Libros del crepúsculo

Libros del crepúsculo

sábado, 3 de noviembre de 2012

El artista diario




Este otoño, el artista cubano Wilfredo Prieto realiza un experimento en la Sala de Arte Público David Alfaro Siqueiros de la ciudad de México, bajo el título de "Dejándole algo a la suerte". Durante mes y medio, una instalación por día: un conejo y una tortuga, dos piedras besándose, una cana en la boca de un tanque de agua, dos boxeadores peleando, mientras sus sombras se proyectan sobre una pared, inmensas cajas de madera con un desnudo en el centro, dos vetas de agua en el suelo, cualquier diminuto objeto en el medio del salón....

La vieja aspiración de la vanguardia del siglo XX de confundir el arte con la artesanía o con el oficio, borrando la frontera entre el trabajo intelectual y el manual, reaparece aquí por medio de una peculiar noción del tiempo. Uno de los argumentos tradicionales para distinguir el arte de cualquier otro tipo de trabajo, bajo el capitalismo moderno, fue el de la acumulación de tiempo en la actividad creativa. El artista, como hubiera dicho Jacques Derrida, "da el tiempo" durante la creación y esa temporalidad indeterminada coloca su obra en una nueva lógica de intercambio, distinta a la del trabajo asalariado.

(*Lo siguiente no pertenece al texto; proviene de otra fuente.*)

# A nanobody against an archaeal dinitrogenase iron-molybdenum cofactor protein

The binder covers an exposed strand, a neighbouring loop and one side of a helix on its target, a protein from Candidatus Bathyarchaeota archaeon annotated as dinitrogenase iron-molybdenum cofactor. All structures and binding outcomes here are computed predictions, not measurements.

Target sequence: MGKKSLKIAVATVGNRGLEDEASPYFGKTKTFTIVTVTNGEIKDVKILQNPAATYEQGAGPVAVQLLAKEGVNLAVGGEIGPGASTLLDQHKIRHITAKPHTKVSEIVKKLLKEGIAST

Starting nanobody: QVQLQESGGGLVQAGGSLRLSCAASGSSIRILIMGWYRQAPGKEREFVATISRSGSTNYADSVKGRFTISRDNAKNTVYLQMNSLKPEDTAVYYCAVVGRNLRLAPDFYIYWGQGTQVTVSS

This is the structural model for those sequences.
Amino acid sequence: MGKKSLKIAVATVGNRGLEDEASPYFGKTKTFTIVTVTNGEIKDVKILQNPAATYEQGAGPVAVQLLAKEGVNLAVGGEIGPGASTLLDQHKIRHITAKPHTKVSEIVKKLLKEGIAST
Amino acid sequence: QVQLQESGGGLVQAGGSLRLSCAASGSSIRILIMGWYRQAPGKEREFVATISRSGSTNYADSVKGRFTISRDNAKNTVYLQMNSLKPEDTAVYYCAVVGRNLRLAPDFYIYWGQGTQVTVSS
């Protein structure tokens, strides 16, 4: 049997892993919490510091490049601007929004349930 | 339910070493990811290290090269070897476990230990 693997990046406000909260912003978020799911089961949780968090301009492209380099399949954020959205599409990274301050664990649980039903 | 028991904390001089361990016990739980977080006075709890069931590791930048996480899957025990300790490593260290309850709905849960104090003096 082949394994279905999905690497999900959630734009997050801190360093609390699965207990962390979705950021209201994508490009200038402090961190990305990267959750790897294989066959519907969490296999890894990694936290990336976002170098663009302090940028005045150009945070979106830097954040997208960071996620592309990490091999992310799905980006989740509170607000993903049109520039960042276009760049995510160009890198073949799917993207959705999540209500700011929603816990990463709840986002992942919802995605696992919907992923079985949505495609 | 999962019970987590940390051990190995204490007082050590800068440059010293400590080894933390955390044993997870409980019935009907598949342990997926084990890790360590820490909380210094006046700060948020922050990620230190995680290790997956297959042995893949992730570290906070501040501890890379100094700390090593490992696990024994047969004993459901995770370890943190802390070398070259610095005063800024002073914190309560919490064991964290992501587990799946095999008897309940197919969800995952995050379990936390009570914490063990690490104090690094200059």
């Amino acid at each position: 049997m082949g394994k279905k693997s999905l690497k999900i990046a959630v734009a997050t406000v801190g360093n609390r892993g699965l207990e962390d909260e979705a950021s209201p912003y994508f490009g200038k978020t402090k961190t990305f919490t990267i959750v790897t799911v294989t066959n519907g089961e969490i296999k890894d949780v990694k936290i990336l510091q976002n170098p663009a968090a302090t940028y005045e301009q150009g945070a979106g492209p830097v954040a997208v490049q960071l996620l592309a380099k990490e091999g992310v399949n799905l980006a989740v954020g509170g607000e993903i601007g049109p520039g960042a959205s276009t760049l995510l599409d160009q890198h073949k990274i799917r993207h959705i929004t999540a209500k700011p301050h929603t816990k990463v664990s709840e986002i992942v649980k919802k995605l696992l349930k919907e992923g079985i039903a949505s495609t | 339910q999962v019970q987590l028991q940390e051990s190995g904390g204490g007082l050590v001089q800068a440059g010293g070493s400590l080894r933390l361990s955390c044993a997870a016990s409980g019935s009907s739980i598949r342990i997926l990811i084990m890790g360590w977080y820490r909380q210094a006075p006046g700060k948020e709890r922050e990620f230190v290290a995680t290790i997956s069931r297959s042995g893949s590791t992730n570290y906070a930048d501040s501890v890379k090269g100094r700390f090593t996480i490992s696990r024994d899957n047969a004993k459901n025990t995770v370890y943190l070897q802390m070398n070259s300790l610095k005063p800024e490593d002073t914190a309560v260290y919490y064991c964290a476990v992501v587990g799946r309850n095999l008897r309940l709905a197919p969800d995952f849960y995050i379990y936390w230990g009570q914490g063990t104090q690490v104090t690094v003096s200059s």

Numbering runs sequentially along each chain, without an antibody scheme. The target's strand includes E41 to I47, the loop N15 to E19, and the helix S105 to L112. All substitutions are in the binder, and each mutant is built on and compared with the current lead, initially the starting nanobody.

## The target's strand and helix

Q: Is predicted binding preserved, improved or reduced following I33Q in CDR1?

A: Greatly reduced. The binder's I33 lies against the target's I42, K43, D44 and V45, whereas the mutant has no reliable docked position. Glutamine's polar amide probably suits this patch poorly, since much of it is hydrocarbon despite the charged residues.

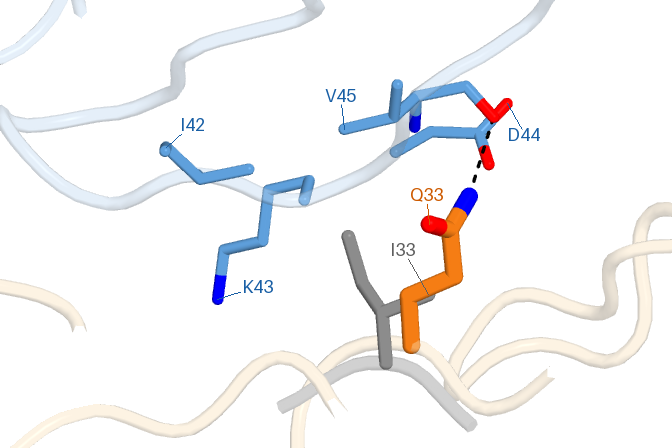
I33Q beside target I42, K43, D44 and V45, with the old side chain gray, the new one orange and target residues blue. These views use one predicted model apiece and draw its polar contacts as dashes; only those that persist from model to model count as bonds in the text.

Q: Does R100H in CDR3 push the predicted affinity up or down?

Las piezas e instalaciones de Prieto, en cambio, son tan efímeras como el día o, más específicamente, como las horas de la tarde y la noche en que el museo abre sus puertas al púbico. El arte se ha vuelto diario para el artista y para el público. La producción y el consumo de imágenes e historias han remedado el principio de funcionamiento del trabajo, del periodismo, de la televisión o de la radio. Se trata de un arte reconciliado con la rutina y el oficio, pero también con el azar y la suerte.